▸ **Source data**
★ ★ ★ ★
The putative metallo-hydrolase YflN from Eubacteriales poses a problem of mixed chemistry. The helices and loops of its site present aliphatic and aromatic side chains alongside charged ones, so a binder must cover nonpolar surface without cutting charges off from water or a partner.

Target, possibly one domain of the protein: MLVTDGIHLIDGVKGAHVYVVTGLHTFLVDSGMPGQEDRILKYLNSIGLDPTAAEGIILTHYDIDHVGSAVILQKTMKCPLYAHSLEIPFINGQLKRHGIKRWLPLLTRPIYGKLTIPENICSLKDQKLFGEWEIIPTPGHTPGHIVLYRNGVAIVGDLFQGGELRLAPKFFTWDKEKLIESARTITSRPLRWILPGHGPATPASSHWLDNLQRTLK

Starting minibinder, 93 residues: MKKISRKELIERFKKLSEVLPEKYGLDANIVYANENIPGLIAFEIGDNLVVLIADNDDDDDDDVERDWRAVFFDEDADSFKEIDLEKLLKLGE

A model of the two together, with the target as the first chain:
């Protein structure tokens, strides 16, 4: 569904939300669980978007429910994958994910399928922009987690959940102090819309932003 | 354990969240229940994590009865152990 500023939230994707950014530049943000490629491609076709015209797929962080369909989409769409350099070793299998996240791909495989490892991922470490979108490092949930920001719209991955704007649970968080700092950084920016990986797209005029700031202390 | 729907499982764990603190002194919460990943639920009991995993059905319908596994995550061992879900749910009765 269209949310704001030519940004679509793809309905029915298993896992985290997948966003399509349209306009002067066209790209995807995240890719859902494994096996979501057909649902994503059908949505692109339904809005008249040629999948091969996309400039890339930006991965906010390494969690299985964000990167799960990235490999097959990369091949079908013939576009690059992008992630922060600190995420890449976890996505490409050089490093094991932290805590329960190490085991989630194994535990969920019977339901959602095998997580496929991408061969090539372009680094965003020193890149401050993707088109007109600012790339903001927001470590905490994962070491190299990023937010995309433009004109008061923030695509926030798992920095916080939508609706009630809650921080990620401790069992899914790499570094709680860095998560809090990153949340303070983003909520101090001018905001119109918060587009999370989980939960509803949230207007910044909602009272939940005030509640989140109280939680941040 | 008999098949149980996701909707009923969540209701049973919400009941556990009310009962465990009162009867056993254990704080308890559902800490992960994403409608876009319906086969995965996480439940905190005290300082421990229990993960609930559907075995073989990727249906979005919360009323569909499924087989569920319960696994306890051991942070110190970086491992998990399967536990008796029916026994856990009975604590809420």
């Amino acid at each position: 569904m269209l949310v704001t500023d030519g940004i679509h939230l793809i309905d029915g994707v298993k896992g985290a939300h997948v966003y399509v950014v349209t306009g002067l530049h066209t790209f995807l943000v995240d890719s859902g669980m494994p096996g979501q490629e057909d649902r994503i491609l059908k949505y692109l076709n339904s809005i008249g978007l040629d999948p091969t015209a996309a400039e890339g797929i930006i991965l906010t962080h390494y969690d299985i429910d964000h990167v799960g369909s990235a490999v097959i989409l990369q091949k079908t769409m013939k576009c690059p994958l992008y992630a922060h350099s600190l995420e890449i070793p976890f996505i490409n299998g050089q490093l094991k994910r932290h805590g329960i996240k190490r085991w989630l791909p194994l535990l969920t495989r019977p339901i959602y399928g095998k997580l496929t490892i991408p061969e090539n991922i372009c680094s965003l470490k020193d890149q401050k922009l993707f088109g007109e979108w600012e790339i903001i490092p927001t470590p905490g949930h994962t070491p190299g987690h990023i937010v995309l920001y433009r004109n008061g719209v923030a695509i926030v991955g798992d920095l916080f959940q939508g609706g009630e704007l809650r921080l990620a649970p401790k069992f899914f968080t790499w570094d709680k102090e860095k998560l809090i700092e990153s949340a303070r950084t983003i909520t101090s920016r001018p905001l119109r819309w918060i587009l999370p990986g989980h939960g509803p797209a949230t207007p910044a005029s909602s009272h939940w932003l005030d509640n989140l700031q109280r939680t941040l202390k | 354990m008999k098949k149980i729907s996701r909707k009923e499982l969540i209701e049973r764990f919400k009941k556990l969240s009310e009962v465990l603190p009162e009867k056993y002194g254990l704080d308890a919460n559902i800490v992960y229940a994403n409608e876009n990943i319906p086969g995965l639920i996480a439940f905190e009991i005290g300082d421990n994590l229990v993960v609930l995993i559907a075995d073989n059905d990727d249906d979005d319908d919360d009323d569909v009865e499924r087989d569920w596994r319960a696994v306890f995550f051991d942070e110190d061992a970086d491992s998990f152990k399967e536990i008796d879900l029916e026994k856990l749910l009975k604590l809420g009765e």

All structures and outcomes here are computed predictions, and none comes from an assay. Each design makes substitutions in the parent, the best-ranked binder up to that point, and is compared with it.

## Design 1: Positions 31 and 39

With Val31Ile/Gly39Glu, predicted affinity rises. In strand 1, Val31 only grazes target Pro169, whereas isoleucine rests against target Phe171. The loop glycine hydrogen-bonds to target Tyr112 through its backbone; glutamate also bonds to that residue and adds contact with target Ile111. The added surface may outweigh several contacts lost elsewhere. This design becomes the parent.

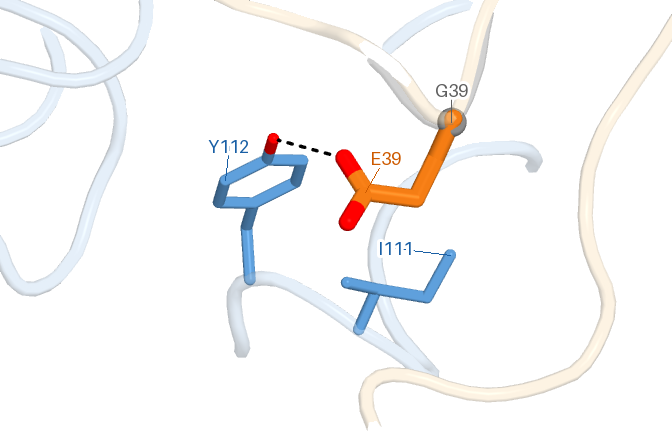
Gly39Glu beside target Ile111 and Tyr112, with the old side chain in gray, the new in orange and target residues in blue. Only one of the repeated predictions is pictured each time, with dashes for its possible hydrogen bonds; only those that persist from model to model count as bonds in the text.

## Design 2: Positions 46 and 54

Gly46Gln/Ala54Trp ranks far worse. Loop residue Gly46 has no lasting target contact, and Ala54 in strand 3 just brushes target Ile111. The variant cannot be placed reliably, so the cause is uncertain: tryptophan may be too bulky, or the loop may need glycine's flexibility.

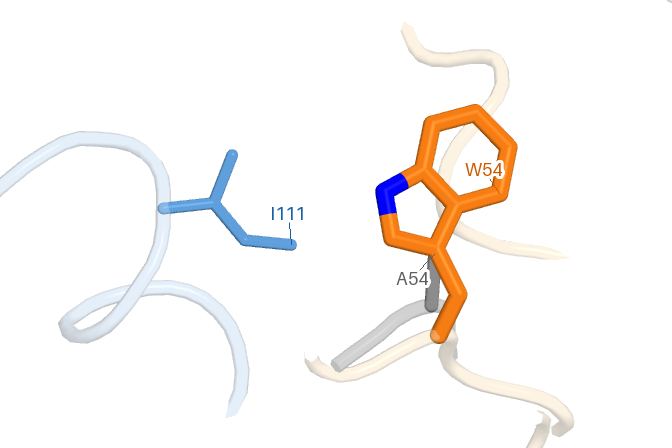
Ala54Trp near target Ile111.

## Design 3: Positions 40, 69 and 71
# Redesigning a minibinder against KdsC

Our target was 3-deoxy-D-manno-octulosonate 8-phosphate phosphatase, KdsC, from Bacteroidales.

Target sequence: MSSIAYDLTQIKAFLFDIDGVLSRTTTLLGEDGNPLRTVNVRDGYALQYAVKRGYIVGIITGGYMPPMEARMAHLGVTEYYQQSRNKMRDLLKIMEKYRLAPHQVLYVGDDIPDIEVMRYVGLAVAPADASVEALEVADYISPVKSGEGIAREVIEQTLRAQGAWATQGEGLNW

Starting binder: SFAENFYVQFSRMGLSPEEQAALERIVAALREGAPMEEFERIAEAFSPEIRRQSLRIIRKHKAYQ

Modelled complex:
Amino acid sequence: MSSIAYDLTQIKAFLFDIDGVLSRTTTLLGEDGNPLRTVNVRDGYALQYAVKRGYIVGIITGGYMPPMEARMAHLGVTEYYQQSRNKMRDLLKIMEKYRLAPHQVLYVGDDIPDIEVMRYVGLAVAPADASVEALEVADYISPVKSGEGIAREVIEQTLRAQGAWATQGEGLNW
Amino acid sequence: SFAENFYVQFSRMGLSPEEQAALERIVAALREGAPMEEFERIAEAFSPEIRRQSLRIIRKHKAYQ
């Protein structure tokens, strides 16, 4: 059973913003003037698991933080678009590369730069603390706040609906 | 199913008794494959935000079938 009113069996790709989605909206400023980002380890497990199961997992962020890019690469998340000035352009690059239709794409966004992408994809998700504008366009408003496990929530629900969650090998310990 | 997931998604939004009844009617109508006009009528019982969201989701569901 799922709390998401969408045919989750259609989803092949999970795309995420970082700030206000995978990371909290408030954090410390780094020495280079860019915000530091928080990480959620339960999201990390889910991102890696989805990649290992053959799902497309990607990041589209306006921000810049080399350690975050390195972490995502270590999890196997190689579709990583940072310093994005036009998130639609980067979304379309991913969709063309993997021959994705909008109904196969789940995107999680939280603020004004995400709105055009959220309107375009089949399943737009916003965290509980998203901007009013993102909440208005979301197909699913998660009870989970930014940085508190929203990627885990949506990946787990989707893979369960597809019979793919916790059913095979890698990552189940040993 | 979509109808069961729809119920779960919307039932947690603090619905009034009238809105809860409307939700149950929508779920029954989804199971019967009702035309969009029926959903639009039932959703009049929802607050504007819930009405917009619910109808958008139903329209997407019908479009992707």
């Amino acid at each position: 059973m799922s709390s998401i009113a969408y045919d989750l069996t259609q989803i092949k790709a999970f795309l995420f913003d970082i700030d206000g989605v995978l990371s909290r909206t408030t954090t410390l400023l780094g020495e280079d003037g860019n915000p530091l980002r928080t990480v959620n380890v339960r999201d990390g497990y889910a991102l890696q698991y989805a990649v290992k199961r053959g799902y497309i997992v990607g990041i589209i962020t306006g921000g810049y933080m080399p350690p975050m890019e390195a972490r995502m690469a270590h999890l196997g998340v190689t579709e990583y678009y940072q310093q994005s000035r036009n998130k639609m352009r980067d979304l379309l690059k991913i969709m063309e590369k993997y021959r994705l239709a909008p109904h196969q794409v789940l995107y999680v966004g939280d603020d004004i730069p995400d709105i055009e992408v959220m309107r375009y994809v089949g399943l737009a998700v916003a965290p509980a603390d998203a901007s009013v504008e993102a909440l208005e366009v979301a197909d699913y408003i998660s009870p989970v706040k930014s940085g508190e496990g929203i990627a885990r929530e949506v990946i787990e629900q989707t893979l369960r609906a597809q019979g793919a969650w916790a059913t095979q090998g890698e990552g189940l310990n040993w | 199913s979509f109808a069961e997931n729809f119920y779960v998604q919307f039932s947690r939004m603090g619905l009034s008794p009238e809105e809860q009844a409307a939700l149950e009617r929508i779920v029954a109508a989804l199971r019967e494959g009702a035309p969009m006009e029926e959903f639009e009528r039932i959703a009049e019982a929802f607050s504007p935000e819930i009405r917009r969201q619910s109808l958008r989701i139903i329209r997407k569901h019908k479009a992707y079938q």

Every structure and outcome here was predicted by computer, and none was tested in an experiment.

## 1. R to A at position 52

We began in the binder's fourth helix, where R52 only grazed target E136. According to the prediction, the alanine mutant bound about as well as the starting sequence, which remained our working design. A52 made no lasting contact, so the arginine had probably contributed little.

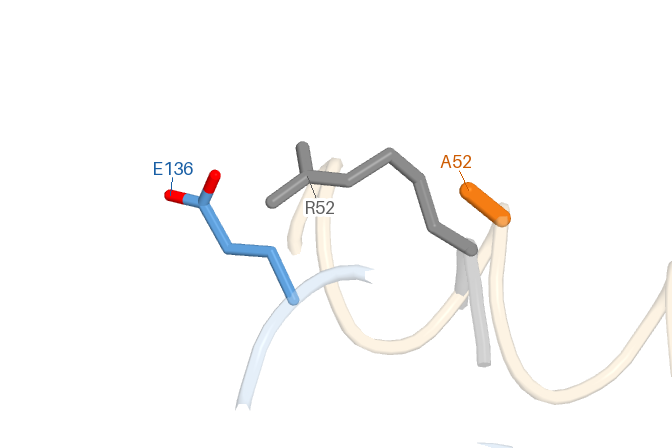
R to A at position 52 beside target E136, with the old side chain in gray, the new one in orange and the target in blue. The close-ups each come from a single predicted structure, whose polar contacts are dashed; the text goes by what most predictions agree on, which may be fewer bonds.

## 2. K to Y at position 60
★ ★ ★ ★
▸ **EXERCISE PROMPT**
Beginning at the top of the entries above, output each line exactly, and end with the line in which "A model of the" appears.

▸ **RESULT BELOW**
The putative metallo-hydrolase YflN from Eubacteriales poses a problem of mixed chemistry. The helices and loops of its site present aliphatic and aromatic side chains alongside charged ones, so a binder must cover nonpolar surface without cutting charges off from water or a partner.

Target, possibly one domain of the protein: MLVTDGIHLIDGVKGAHVYVVTGLHTFLVDSGMPGQEDRILKYLNSIGLDPTAAEGIILTHYDIDHVGSAVILQKTMKCPLYAHSLEIPFINGQLKRHGIKRWLPLLTRPIYGKLTIPENICSLKDQKLFGEWEIIPTPGHTPGHIVLYRNGVAIVGDLFQGGELRLAPKFFTWDKEKLIESARTITSRPLRWILPGHGPATPASSHWLDNLQRTLK

Starting minibinder, 93 residues: MKKISRKELIERFKKLSEVLPEKYGLDANIVYANENIPGLIAFEIGDNLVVLIADNDDDDDDDVERDWRAVFFDEDADSFKEIDLEKLLKLGE

A model of the two together, with the target as the first chain:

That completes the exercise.